WHAT YOU HAVE TO DO: Beginning at the line containing "HC Y102W among", repeat each line below exactly up to and including the line containing "HC Y50I beside P192 and A245.". Do not repeat the pictures.

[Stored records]
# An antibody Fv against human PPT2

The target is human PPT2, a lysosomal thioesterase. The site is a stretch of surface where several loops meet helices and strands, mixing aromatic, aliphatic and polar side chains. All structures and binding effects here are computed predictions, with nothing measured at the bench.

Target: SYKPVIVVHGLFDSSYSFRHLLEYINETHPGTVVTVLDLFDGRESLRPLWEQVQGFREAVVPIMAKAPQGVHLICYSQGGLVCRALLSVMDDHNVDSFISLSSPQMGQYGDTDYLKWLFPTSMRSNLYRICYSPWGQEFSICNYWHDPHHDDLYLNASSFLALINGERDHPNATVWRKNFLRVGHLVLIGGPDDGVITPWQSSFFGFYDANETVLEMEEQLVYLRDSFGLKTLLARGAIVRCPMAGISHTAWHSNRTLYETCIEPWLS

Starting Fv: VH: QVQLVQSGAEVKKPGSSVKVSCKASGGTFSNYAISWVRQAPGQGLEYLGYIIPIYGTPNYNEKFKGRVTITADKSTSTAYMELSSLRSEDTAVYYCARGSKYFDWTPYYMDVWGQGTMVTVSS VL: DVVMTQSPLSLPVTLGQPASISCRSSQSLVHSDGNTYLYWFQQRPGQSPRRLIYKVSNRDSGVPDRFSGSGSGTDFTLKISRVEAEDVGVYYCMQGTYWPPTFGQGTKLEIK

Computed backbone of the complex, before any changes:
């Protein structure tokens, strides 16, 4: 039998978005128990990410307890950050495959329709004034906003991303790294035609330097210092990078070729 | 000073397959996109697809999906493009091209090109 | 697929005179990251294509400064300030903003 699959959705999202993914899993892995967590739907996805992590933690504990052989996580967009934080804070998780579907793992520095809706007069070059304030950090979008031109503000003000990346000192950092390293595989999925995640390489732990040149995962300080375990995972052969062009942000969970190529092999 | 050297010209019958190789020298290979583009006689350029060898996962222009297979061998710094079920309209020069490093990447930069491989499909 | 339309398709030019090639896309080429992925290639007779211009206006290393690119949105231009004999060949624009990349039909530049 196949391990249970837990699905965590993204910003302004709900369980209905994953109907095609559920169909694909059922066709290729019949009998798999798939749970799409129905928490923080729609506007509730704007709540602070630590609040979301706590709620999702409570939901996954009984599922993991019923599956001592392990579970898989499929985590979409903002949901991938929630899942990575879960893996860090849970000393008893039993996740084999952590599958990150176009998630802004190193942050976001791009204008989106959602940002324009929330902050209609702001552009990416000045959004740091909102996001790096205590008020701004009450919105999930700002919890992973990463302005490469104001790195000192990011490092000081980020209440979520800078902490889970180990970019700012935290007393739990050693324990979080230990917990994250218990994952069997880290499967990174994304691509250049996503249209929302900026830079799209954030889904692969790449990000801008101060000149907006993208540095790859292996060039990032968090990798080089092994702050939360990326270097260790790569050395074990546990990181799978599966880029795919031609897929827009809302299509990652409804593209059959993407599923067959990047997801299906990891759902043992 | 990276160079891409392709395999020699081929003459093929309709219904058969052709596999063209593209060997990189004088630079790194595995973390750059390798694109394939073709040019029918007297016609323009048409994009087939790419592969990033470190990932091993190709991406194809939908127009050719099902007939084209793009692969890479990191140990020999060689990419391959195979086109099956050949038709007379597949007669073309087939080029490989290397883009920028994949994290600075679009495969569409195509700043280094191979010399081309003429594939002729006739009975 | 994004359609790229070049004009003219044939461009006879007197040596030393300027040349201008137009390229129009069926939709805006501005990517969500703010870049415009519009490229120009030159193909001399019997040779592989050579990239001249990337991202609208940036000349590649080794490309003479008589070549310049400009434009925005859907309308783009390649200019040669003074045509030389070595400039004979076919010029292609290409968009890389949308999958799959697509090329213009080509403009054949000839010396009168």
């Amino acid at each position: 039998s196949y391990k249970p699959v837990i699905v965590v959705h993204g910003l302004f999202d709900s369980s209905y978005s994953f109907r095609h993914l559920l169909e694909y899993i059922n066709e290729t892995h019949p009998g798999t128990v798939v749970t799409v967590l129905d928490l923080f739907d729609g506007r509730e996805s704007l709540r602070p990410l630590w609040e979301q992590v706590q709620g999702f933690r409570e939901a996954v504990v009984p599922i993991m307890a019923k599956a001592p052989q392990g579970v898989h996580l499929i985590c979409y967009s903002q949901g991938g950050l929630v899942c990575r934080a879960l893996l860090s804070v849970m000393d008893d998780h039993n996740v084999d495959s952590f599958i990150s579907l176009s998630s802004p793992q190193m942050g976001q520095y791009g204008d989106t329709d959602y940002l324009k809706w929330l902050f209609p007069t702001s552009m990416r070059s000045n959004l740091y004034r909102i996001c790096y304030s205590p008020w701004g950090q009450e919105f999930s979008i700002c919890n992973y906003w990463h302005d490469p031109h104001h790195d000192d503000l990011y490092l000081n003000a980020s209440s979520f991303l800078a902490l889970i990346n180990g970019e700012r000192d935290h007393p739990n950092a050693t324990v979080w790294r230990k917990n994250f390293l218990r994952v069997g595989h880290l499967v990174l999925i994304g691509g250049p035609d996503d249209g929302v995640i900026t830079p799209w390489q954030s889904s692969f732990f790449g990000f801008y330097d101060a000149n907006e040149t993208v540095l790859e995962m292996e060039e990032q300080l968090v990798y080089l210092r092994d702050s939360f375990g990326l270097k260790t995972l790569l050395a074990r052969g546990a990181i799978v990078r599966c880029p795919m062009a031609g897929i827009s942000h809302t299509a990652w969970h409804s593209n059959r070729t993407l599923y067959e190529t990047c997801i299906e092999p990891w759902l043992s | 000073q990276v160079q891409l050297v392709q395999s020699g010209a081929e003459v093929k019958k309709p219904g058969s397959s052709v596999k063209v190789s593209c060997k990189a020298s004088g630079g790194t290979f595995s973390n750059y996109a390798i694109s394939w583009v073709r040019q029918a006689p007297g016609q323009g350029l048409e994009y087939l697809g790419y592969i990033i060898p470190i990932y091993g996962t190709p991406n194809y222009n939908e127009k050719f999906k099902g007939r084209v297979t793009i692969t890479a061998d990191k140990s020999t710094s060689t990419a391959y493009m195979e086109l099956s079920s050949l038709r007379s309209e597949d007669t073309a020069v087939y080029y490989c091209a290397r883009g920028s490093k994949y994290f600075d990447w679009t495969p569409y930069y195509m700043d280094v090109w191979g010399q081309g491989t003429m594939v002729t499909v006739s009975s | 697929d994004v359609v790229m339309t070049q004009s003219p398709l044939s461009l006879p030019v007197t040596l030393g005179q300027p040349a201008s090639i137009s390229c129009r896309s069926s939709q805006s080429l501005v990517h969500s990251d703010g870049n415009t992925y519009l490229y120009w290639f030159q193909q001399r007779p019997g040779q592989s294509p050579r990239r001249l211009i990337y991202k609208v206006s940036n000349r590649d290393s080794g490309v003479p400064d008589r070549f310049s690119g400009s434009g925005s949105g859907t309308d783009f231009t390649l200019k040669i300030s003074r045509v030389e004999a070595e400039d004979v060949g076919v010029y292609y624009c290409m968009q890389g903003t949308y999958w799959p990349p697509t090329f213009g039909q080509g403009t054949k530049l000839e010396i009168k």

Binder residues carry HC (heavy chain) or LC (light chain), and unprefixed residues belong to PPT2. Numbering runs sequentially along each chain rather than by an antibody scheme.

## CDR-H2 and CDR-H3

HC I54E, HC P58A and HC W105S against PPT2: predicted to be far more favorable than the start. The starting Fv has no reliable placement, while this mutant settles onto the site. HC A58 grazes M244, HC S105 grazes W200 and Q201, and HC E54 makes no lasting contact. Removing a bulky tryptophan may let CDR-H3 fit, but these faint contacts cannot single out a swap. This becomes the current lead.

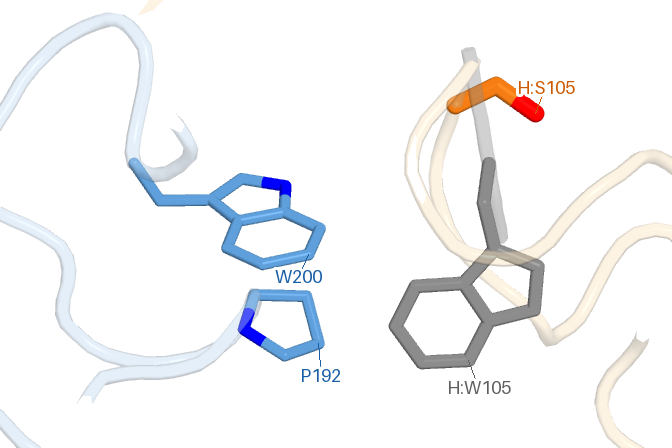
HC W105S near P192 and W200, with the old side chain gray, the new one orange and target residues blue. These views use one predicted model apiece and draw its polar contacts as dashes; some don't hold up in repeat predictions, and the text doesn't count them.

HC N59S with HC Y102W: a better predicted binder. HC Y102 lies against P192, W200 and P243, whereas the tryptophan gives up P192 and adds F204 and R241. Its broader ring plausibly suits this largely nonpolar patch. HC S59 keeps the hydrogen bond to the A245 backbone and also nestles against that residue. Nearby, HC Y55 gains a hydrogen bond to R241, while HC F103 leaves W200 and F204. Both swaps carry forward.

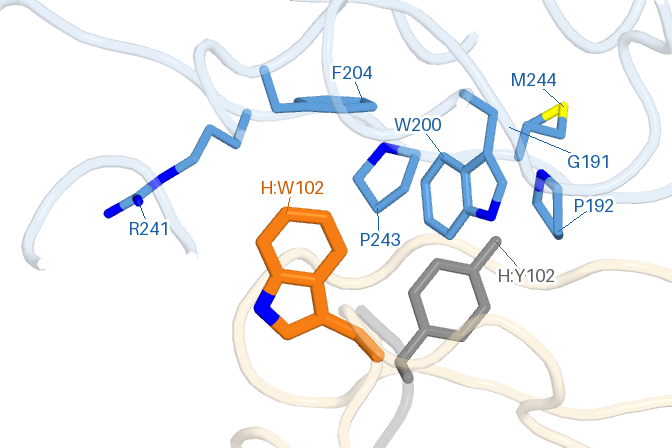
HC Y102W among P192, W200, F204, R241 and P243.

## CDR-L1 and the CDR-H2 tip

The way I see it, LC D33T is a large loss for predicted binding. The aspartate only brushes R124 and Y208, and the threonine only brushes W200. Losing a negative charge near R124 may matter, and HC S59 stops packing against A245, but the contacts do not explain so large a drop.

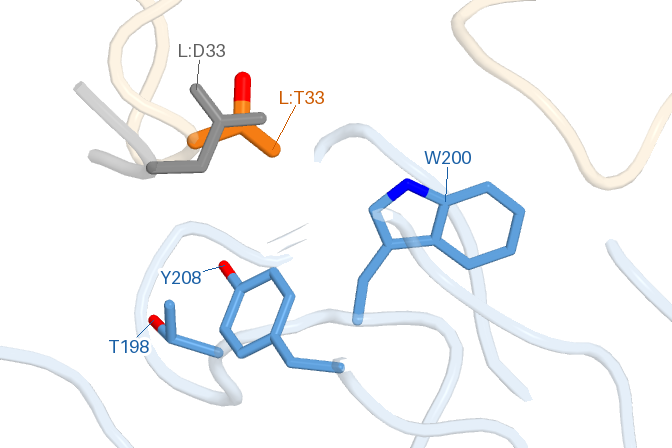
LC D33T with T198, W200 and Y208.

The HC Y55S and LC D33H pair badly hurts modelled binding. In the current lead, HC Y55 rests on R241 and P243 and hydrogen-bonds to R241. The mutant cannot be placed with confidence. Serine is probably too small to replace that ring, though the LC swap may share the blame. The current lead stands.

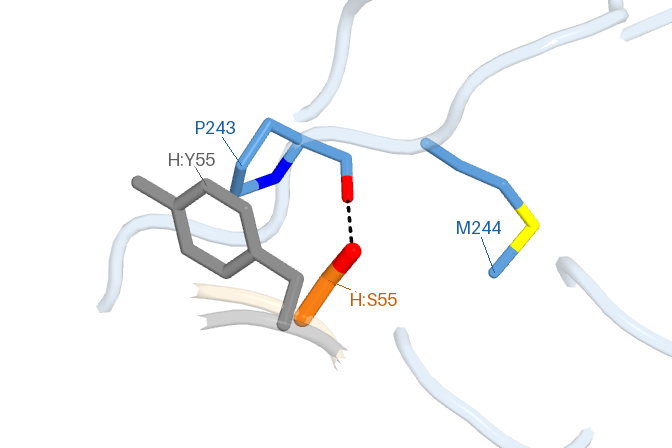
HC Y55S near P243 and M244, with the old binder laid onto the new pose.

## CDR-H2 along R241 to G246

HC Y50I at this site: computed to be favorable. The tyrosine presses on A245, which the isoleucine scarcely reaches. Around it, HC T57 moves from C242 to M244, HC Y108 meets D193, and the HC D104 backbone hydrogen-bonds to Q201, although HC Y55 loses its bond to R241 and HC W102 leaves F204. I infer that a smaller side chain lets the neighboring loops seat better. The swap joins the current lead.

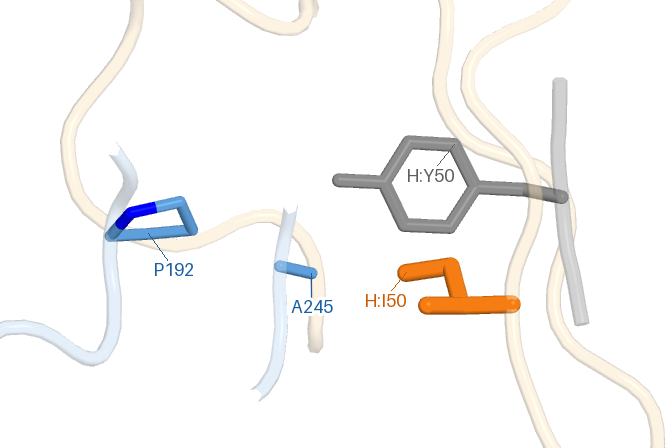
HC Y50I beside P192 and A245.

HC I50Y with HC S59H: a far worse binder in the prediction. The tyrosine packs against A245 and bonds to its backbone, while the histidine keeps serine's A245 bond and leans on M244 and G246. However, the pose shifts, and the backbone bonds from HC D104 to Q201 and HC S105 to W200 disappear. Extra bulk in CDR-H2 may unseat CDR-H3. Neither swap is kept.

SOLUTION TO THE EXERCISE:
HC Y102W among P192, W200, F204, R241 and P243.

## CDR-L1 and the CDR-H2 tip

The way I see it, LC D33T is a large loss for predicted binding. The aspartate only brushes R124 and Y208, and the threonine only brushes W200. Losing a negative charge near R124 may matter, and HC S59 stops packing against A245, but the contacts do not explain so large a drop.

LC D33T with T198, W200 and Y208.

The HC Y55S and LC D33H pair badly hurts modelled binding. In the current lead, HC Y55 rests on R241 and P243 and hydrogen-bonds to R241. The mutant cannot be placed with confidence. Serine is probably too small to replace that ring, though the LC swap may share the blame. The current lead stands.

HC Y55S near P243 and M244, with the old binder laid onto the new pose.

## CDR-H2 along R241 to G246

HC Y50I at this site: computed to be favorable. The tyrosine presses on A245, which the isoleucine scarcely reaches. Around it, HC T57 moves from C242 to M244, HC Y108 meets D193, and the HC D104 backbone hydrogen-bonds to Q201, although HC Y55 loses its bond to R241 and HC W102 leaves F204. I infer that a smaller side chain lets the neighboring loops seat better. The swap joins the current lead.

HC Y50I beside P192 and A245.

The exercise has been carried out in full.